* **What to work on**: The entries below should be repeated exactly, with no pictures carried over.

* **Records provided**:
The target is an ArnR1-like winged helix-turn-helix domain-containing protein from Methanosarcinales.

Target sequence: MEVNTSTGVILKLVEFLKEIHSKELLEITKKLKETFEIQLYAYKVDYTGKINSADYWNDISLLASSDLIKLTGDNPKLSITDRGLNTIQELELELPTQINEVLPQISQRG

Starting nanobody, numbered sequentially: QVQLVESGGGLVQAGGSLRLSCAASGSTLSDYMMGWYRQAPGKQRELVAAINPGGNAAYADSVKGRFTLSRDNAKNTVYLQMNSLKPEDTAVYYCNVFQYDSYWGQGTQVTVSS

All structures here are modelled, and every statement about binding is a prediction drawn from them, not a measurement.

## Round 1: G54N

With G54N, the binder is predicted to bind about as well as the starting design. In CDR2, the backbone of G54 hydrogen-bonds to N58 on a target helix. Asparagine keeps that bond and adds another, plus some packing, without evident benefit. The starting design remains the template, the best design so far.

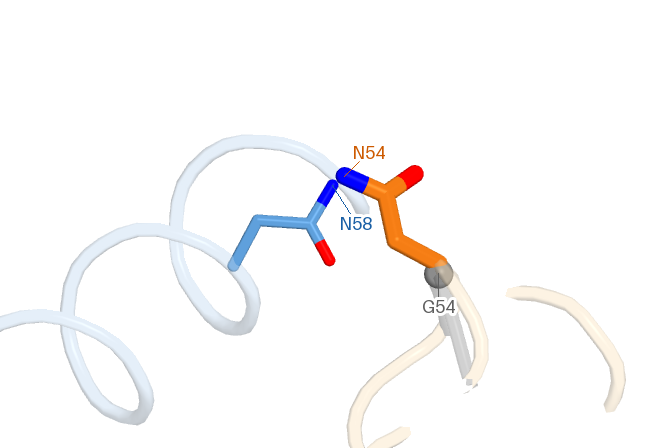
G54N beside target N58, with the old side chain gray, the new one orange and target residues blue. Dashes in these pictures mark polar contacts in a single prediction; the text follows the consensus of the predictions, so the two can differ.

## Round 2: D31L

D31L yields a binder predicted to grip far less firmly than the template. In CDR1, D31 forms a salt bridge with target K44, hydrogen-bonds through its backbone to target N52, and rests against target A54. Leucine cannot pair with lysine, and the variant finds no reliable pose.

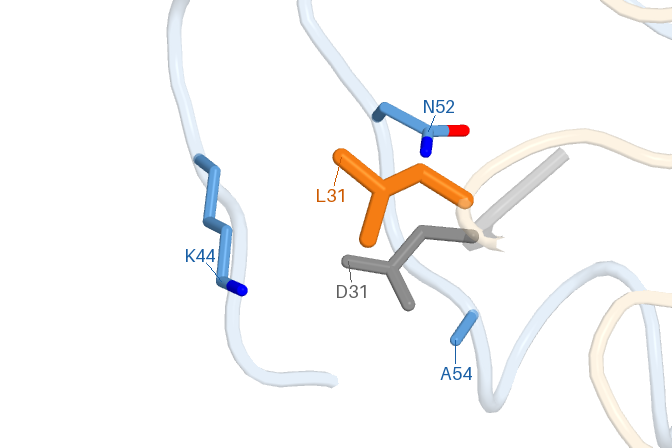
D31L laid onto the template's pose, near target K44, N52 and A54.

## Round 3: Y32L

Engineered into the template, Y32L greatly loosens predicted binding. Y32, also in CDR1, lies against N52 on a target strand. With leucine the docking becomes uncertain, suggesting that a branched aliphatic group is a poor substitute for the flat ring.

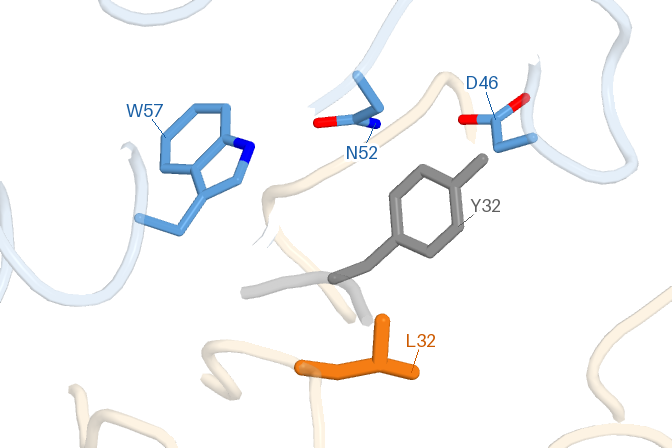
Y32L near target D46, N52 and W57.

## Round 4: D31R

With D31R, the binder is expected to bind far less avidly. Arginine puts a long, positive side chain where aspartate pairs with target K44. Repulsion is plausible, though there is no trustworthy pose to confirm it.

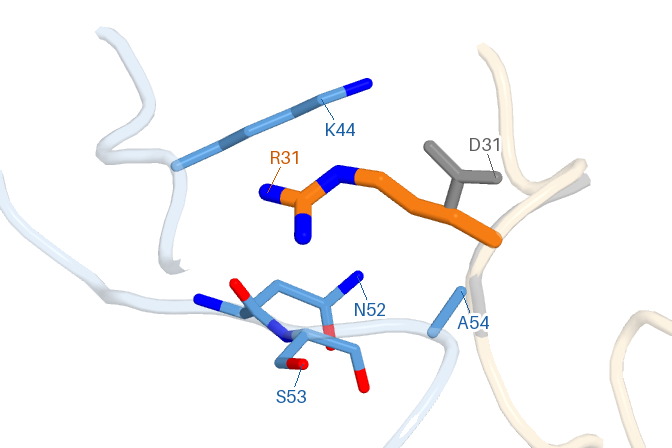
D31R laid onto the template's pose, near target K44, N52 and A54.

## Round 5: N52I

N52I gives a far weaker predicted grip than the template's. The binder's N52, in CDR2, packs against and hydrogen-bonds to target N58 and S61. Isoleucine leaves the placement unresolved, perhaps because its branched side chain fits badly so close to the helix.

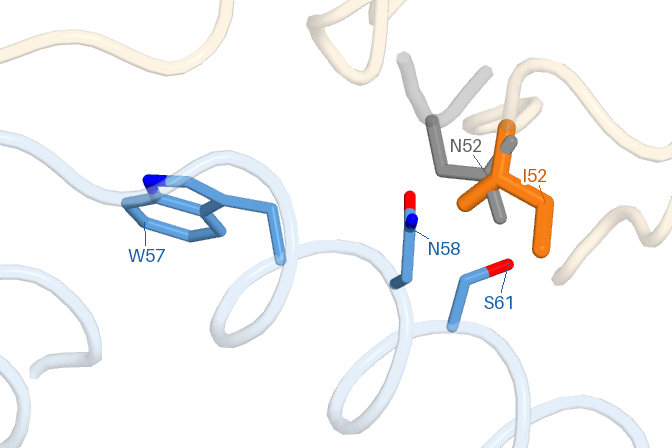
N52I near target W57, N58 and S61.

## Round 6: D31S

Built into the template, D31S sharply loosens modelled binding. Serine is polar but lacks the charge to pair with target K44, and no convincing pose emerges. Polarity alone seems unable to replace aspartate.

* **Expected answer**:
The target is an ArnR1-like winged helix-turn-helix domain-containing protein from Methanosarcinales.

Target sequence: MEVNTSTGVILKLVEFLKEIHSKELLEITKKLKETFEIQLYAYKVDYTGKINSADYWNDISLLASSDLIKLTGDNPKLSITDRGLNTIQELELELPTQINEVLPQISQRG

Starting nanobody, numbered sequentially: QVQLVESGGGLVQAGGSLRLSCAASGSTLSDYMMGWYRQAPGKQRELVAAINPGGNAAYADSVKGRFTLSRDNAKNTVYLQMNSLKPEDTAVYYCNVFQYDSYWGQGTQVTVSS

All structures here are modelled, and every statement about binding is a prediction drawn from them, not a measurement.

## Round 1: G54N

With G54N, the binder is predicted to bind about as well as the starting design. In CDR2, the backbone of G54 hydrogen-bonds to N58 on a target helix. Asparagine keeps that bond and adds another, plus some packing, without evident benefit. The starting design remains the template, the best design so far.

G54N beside target N58, with the old side chain gray, the new one orange and target residues blue. Dashes in these pictures mark polar contacts in a single prediction; the text follows the consensus of the predictions, so the two can differ.

## Round 2: D31L

D31L yields a binder predicted to grip far less firmly than the template. In CDR1, D31 forms a salt bridge with target K44, hydrogen-bonds through its backbone to target N52, and rests against target A54. Leucine cannot pair with lysine, and the variant finds no reliable pose.

D31L laid onto the template's pose, near target K44, N52 and A54.

## Round 3: Y32L

Engineered into the template, Y32L greatly loosens predicted binding. Y32, also in CDR1, lies against N52 on a target strand. With leucine the docking becomes uncertain, suggesting that a branched aliphatic group is a poor substitute for the flat ring.

Y32L near target D46, N52 and W57.

## Round 4: D31R

With D31R, the binder is expected to bind far less avidly. Arginine puts a long, positive side chain where aspartate pairs with target K44. Repulsion is plausible, though there is no trustworthy pose to confirm it.

D31R laid onto the template's pose, near target K44, N52 and A54.

## Round 5: N52I

N52I gives a far weaker predicted grip than the template's. The binder's N52, in CDR2, packs against and hydrogen-bonds to target N58 and S61. Isoleucine leaves the placement unresolved, perhaps because its branched side chain fits badly so close to the helix.

N52I near target W57, N58 and S61.

## Round 6: D31S

Built into the template, D31S sharply loosens modelled binding. Serine is polar but lacks the charge to pair with target K44, and no convincing pose emerges. Polarity alone seems unable to replace aspartate.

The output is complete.